===== DATA PROVIDED =====
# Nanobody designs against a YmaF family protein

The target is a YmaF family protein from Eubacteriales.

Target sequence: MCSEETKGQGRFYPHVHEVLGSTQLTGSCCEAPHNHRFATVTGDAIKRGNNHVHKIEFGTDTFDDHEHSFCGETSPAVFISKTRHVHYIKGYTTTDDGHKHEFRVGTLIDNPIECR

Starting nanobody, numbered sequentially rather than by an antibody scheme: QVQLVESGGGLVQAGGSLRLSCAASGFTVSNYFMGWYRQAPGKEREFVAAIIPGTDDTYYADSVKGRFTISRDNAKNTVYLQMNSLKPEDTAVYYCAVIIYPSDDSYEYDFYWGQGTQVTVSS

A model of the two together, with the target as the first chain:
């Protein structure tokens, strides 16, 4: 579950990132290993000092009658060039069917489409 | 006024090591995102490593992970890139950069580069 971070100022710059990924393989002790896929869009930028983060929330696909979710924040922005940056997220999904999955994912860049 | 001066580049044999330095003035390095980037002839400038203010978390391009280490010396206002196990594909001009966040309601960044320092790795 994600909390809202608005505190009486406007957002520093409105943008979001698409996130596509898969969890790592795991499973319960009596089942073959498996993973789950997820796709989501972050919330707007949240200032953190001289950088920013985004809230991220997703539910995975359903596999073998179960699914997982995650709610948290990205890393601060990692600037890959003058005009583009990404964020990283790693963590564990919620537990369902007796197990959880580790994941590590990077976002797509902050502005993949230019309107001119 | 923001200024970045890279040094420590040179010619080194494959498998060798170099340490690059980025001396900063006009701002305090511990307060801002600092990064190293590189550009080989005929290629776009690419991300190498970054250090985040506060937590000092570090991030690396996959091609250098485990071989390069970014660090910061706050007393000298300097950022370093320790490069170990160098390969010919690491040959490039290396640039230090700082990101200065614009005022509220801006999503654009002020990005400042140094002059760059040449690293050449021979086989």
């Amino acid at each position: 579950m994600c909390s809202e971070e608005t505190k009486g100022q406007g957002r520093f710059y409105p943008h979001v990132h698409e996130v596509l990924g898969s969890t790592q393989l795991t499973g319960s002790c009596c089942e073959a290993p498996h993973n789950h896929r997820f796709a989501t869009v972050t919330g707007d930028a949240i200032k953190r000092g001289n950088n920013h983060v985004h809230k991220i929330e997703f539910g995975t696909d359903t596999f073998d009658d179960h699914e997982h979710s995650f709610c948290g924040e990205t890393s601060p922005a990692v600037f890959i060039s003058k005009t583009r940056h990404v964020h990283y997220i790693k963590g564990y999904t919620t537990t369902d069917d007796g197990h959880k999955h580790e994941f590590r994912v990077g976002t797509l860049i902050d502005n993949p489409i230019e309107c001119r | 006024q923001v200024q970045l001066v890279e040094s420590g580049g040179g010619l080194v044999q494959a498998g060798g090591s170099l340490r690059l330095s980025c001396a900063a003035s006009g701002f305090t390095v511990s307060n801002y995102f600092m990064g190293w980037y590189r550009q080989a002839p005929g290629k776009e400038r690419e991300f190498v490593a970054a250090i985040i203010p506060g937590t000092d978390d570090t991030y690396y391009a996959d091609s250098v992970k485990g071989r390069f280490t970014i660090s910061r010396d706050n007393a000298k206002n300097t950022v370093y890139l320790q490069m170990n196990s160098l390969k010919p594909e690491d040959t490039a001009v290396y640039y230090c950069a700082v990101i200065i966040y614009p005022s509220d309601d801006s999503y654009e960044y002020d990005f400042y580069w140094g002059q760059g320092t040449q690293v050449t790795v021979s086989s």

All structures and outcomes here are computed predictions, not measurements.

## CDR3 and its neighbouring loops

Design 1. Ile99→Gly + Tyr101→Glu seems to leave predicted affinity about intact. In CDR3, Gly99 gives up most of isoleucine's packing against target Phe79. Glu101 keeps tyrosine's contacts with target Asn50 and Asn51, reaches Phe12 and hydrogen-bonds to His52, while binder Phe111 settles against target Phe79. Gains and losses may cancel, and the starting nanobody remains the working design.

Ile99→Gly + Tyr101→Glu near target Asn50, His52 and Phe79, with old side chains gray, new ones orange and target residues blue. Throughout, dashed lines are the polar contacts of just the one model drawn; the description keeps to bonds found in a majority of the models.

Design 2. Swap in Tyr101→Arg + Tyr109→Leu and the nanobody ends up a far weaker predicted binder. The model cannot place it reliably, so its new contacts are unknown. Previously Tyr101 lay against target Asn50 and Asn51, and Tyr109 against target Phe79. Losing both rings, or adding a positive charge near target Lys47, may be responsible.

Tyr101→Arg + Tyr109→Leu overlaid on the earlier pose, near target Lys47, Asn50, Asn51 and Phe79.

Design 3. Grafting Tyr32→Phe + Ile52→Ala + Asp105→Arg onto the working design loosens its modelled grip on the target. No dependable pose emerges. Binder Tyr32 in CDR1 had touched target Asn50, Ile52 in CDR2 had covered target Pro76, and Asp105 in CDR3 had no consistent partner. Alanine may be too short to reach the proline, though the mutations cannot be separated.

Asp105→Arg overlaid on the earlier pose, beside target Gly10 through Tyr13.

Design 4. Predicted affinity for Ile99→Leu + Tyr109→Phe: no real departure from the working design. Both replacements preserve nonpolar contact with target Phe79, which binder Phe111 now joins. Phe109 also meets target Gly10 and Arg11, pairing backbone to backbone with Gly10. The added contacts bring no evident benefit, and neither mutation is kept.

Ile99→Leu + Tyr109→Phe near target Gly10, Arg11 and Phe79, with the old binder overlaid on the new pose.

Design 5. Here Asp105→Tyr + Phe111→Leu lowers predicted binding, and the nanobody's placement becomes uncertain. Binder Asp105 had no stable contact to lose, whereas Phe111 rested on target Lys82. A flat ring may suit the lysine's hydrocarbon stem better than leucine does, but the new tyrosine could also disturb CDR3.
=====
**EXERCISE REQUIREMENTS**
All of the records above should be copied exactly.

**EXERCISE RESPONSE**
# Nanobody designs against a YmaF family protein

The target is a YmaF family protein from Eubacteriales.

Target sequence: MCSEETKGQGRFYPHVHEVLGSTQLTGSCCEAPHNHRFATVTGDAIKRGNNHVHKIEFGTDTFDDHEHSFCGETSPAVFISKTRHVHYIKGYTTTDDGHKHEFRVGTLIDNPIECR

Starting nanobody, numbered sequentially rather than by an antibody scheme: QVQLVESGGGLVQAGGSLRLSCAASGFTVSNYFMGWYRQAPGKEREFVAAIIPGTDDTYYADSVKGRFTISRDNAKNTVYLQMNSLKPEDTAVYYCAVIIYPSDDSYEYDFYWGQGTQVTVSS

A model of the two together, with the target as the first chain:
């Protein structure tokens, strides 16, 4: 579950990132290993000092009658060039069917489409 | 006024090591995102490593992970890139950069580069 971070100022710059990924393989002790896929869009930028983060929330696909979710924040922005940056997220999904999955994912860049 | 001066580049044999330095003035390095980037002839400038203010978390391009280490010396206002196990594909001009966040309601960044320092790795 994600909390809202608005505190009486406007957002520093409105943008979001698409996130596509898969969890790592795991499973319960009596089942073959498996993973789950997820796709989501972050919330707007949240200032953190001289950088920013985004809230991220997703539910995975359903596999073998179960699914997982995650709610948290990205890393601060990692600037890959003058005009583009990404964020990283790693963590564990919620537990369902007796197990959880580790994941590590990077976002797509902050502005993949230019309107001119 | 923001200024970045890279040094420590040179010619080194494959498998060798170099340490690059980025001396900063006009701002305090511990307060801002600092990064190293590189550009080989005929290629776009690419991300190498970054250090985040506060937590000092570090991030690396996959091609250098485990071989390069970014660090910061706050007393000298300097950022370093320790490069170990160098390969010919690491040959490039290396640039230090700082990101200065614009005022509220801006999503654009002020990005400042140094002059760059040449690293050449021979086989």
């Amino acid at each position: 579950m994600c909390s809202e971070e608005t505190k009486g100022q406007g957002r520093f710059y409105p943008h979001v990132h698409e996130v596509l990924g898969s969890t790592q393989l795991t499973g319960s002790c009596c089942e073959a290993p498996h993973n789950h896929r997820f796709a989501t869009v972050t919330g707007d930028a949240i200032k953190r000092g001289n950088n920013h983060v985004h809230k991220i929330e997703f539910g995975t696909d359903t596999f073998d009658d179960h699914e997982h979710s995650f709610c948290g924040e990205t890393s601060p922005a990692v600037f890959i060039s003058k005009t583009r940056h990404v964020h990283y997220i790693k963590g564990y999904t919620t537990t369902d069917d007796g197990h959880k999955h580790e994941f590590r994912v990077g976002t797509l860049i902050d502005n993949p489409i230019e309107c001119r | 006024q923001v200024q970045l001066v890279e040094s420590g580049g040179g010619l080194v044999q494959a498998g060798g090591s170099l340490r690059l330095s980025c001396a900063a003035s006009g701002f305090t390095v511990s307060n801002y995102f600092m990064g190293w980037y590189r550009q080989a002839p005929g290629k776009e400038r690419e991300f190498v490593a970054a250090i985040i203010p506060g937590t000092d978390d570090t991030y690396y391009a996959d091609s250098v992970k485990g071989r390069f280490t970014i660090s910061r010396d706050n007393a000298k206002n300097t950022v370093y890139l320790q490069m170990n196990s160098l390969k010919p594909e690491d040959t490039a001009v290396y640039y230090c950069a700082v990101i200065i966040y614009p005022s509220d309601d801006s999503y654009e960044y002020d990005f400042y580069w140094g002059q760059g320092t040449q690293v050449t790795v021979s086989s």

All structures and outcomes here are computed predictions, not measurements.

## CDR3 and its neighbouring loops

Design 1. Ile99→Gly + Tyr101→Glu seems to leave predicted affinity about intact. In CDR3, Gly99 gives up most of isoleucine's packing against target Phe79. Glu101 keeps tyrosine's contacts with target Asn50 and Asn51, reaches Phe12 and hydrogen-bonds to His52, while binder Phe111 settles against target Phe79. Gains and losses may cancel, and the starting nanobody remains the working design.

Ile99→Gly + Tyr101→Glu near target Asn50, His52 and Phe79, with old side chains gray, new ones orange and target residues blue. Throughout, dashed lines are the polar contacts of just the one model drawn; the description keeps to bonds found in a majority of the models.

Design 2. Swap in Tyr101→Arg + Tyr109→Leu and the nanobody ends up a far weaker predicted binder. The model cannot place it reliably, so its new contacts are unknown. Previously Tyr101 lay against target Asn50 and Asn51, and Tyr109 against target Phe79. Losing both rings, or adding a positive charge near target Lys47, may be responsible.

Tyr101→Arg + Tyr109→Leu overlaid on the earlier pose, near target Lys47, Asn50, Asn51 and Phe79.

Design 3. Grafting Tyr32→Phe + Ile52→Ala + Asp105→Arg onto the working design loosens its modelled grip on the target. No dependable pose emerges. Binder Tyr32 in CDR1 had touched target Asn50, Ile52 in CDR2 had covered target Pro76, and Asp105 in CDR3 had no consistent partner. Alanine may be too short to reach the proline, though the mutations cannot be separated.

Asp105→Arg overlaid on the earlier pose, beside target Gly10 through Tyr13.

Design 4. Predicted affinity for Ile99→Leu + Tyr109→Phe: no real departure from the working design. Both replacements preserve nonpolar contact with target Phe79, which binder Phe111 now joins. Phe109 also meets target Gly10 and Arg11, pairing backbone to backbone with Gly10. The added contacts bring no evident benefit, and neither mutation is kept.

Ile99→Leu + Tyr109→Phe near target Gly10, Arg11 and Phe79, with the old binder overlaid on the new pose.

Design 5. Here Asp105→Tyr + Phe111→Leu lowers predicted binding, and the nanobody's placement becomes uncertain. Binder Asp105 had no stable contact to lose, whereas Phe111 rested on target Lys82. A flat ring may suit the lysine's hydrocarbon stem better than leucine does, but the new tyrosine could also disturb CDR3.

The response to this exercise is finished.